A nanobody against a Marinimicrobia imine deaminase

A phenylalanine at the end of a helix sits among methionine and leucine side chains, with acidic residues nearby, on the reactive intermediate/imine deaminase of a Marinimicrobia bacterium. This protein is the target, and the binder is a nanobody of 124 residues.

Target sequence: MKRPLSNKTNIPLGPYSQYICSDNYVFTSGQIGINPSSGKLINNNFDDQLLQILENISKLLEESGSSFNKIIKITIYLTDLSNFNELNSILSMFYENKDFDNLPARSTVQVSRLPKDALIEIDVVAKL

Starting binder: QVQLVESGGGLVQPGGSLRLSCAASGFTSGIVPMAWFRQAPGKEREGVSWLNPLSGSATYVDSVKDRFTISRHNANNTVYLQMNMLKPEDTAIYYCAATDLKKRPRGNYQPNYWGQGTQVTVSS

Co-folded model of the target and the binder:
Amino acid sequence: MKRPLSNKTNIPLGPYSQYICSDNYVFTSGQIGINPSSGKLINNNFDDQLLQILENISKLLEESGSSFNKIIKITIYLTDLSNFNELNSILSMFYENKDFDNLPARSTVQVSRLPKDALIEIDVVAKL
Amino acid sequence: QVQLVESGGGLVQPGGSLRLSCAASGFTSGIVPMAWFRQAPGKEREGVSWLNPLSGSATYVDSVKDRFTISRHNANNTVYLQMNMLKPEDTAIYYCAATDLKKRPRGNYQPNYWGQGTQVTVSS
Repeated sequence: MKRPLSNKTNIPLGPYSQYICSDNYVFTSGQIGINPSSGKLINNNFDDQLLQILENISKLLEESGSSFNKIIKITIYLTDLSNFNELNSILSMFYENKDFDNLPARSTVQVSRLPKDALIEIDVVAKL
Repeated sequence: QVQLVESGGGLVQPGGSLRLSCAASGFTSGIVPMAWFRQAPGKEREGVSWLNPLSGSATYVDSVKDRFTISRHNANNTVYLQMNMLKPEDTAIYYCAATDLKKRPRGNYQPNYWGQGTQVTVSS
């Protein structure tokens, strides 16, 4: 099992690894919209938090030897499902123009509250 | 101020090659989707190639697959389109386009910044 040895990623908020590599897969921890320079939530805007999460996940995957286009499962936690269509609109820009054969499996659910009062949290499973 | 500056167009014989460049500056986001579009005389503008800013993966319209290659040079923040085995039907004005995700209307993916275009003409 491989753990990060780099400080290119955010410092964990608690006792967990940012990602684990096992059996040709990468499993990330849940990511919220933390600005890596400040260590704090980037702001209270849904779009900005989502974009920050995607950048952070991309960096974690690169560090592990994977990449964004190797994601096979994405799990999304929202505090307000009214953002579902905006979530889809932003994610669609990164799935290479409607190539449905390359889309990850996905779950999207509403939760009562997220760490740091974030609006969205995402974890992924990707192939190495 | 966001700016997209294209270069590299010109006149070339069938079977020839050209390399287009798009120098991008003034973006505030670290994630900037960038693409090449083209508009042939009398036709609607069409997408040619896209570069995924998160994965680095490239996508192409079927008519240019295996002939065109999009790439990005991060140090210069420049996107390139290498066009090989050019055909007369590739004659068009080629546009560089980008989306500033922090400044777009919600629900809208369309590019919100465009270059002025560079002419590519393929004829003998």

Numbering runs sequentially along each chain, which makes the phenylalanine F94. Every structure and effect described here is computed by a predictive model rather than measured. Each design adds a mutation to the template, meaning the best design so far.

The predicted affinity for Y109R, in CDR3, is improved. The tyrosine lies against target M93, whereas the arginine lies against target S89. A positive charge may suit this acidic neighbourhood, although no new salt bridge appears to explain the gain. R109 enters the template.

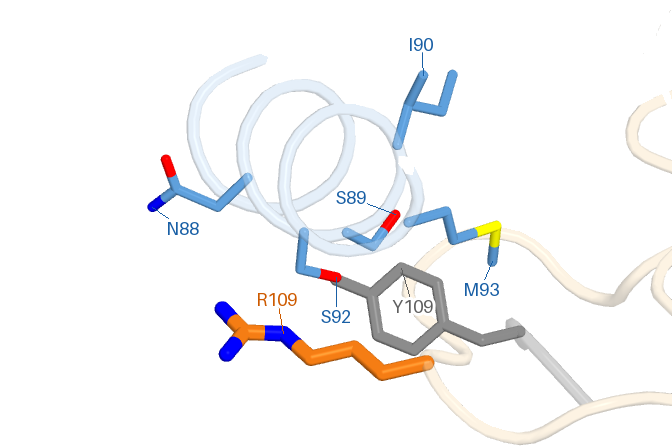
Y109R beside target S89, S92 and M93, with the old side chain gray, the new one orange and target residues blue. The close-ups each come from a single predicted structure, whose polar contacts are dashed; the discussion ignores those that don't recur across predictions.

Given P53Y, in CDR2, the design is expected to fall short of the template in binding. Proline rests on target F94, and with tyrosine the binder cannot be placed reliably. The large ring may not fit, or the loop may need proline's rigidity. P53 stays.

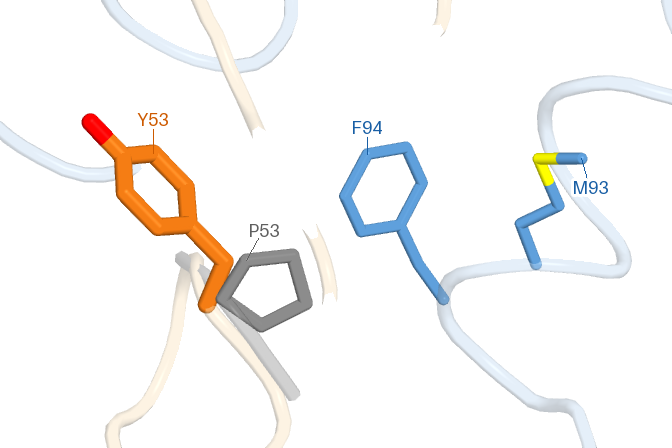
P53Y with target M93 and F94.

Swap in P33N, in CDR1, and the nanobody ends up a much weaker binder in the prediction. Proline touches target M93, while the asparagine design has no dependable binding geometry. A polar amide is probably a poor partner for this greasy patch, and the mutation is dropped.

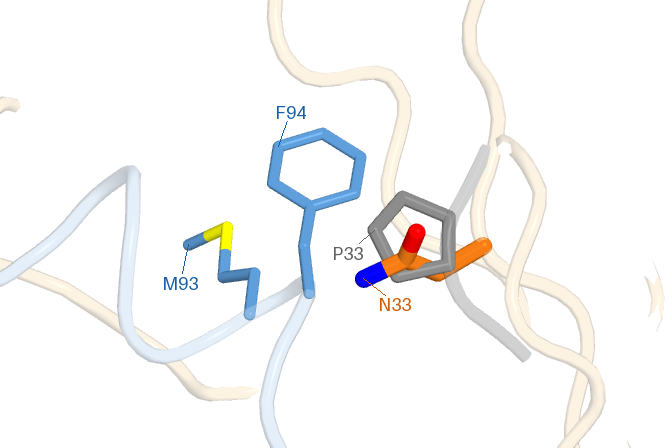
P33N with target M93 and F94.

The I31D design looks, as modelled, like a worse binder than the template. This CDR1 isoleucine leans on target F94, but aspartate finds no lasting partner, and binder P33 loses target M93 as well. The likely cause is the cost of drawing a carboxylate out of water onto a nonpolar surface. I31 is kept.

****

All of the records above must be copied exactly, except for the pictures.

* **RESULT FOR THIS TASK**:
A nanobody against a Marinimicrobia imine deaminase

A phenylalanine at the end of a helix sits among methionine and leucine side chains, with acidic residues nearby, on the reactive intermediate/imine deaminase of a Marinimicrobia bacterium. This protein is the target, and the binder is a nanobody of 124 residues.

Target sequence: MKRPLSNKTNIPLGPYSQYICSDNYVFTSGQIGINPSSGKLINNNFDDQLLQILENISKLLEESGSSFNKIIKITIYLTDLSNFNELNSILSMFYENKDFDNLPARSTVQVSRLPKDALIEIDVVAKL

Starting binder: QVQLVESGGGLVQPGGSLRLSCAASGFTSGIVPMAWFRQAPGKEREGVSWLNPLSGSATYVDSVKDRFTISRHNANNTVYLQMNMLKPEDTAIYYCAATDLKKRPRGNYQPNYWGQGTQVTVSS

Co-folded model of the target and the binder:
Amino acid sequence: MKRPLSNKTNIPLGPYSQYICSDNYVFTSGQIGINPSSGKLINNNFDDQLLQILENISKLLEESGSSFNKIIKITIYLTDLSNFNELNSILSMFYENKDFDNLPARSTVQVSRLPKDALIEIDVVAKL
Amino acid sequence: QVQLVESGGGLVQPGGSLRLSCAASGFTSGIVPMAWFRQAPGKEREGVSWLNPLSGSATYVDSVKDRFTISRHNANNTVYLQMNMLKPEDTAIYYCAATDLKKRPRGNYQPNYWGQGTQVTVSS
Repeated sequence: MKRPLSNKTNIPLGPYSQYICSDNYVFTSGQIGINPSSGKLINNNFDDQLLQILENISKLLEESGSSFNKIIKITIYLTDLSNFNELNSILSMFYENKDFDNLPARSTVQVSRLPKDALIEIDVVAKL
Repeated sequence: QVQLVESGGGLVQPGGSLRLSCAASGFTSGIVPMAWFRQAPGKEREGVSWLNPLSGSATYVDSVKDRFTISRHNANNTVYLQMNMLKPEDTAIYYCAATDLKKRPRGNYQPNYWGQGTQVTVSS
């Protein structure tokens, strides 16, 4: 099992690894919209938090030897499902123009509250 | 101020090659989707190639697959389109386009910044 040895990623908020590599897969921890320079939530805007999460996940995957286009499962936690269509609109820009054969499996659910009062949290499973 | 500056167009014989460049500056986001579009005389503008800013993966319209290659040079923040085995039907004005995700209307993916275009003409 491989753990990060780099400080290119955010410092964990608690006792967990940012990602684990096992059996040709990468499993990330849940990511919220933390600005890596400040260590704090980037702001209270849904779009900005989502974009920050995607950048952070991309960096974690690169560090592990994977990449964004190797994601096979994405799990999304929202505090307000009214953002579902905006979530889809932003994610669609990164799935290479409607190539449905390359889309990850996905779950999207509403939760009562997220760490740091974030609006969205995402974890992924990707192939190495 | 966001700016997209294209270069590299010109006149070339069938079977020839050209390399287009798009120098991008003034973006505030670290994630900037960038693409090449083209508009042939009398036709609607069409997408040619896209570069995924998160994965680095490239996508192409079927008519240019295996002939065109999009790439990005991060140090210069420049996107390139290498066009090989050019055909007369590739004659068009080629546009560089980008989306500033922090400044777009919600629900809208369309590019919100465009270059002025560079002419590519393929004829003998």

Numbering runs sequentially along each chain, which makes the phenylalanine F94. Every structure and effect described here is computed by a predictive model rather than measured. Each design adds a mutation to the template, meaning the best design so far.

The predicted affinity for Y109R, in CDR3, is improved. The tyrosine lies against target M93, whereas the arginine lies against target S89. A positive charge may suit this acidic neighbourhood, although no new salt bridge appears to explain the gain. R109 enters the template.

Y109R beside target S89, S92 and M93, with the old side chain gray, the new one orange and target residues blue. The close-ups each come from a single predicted structure, whose polar contacts are dashed; the discussion ignores those that don't recur across predictions.

Given P53Y, in CDR2, the design is expected to fall short of the template in binding. Proline rests on target F94, and with tyrosine the binder cannot be placed reliably. The large ring may not fit, or the loop may need proline's rigidity. P53 stays.

P53Y with target M93 and F94.

Swap in P33N, in CDR1, and the nanobody ends up a much weaker binder in the prediction. Proline touches target M93, while the asparagine design has no dependable binding geometry. A polar amide is probably a poor partner for this greasy patch, and the mutation is dropped.

P33N with target M93 and F94.

The I31D design looks, as modelled, like a worse binder than the template. This CDR1 isoleucine leans on target F94, but aspartate finds no lasting partner, and binder P33 loses target M93 as well. The likely cause is the cost of drawing a carboxylate out of water onto a nonpolar surface. I31 is kept.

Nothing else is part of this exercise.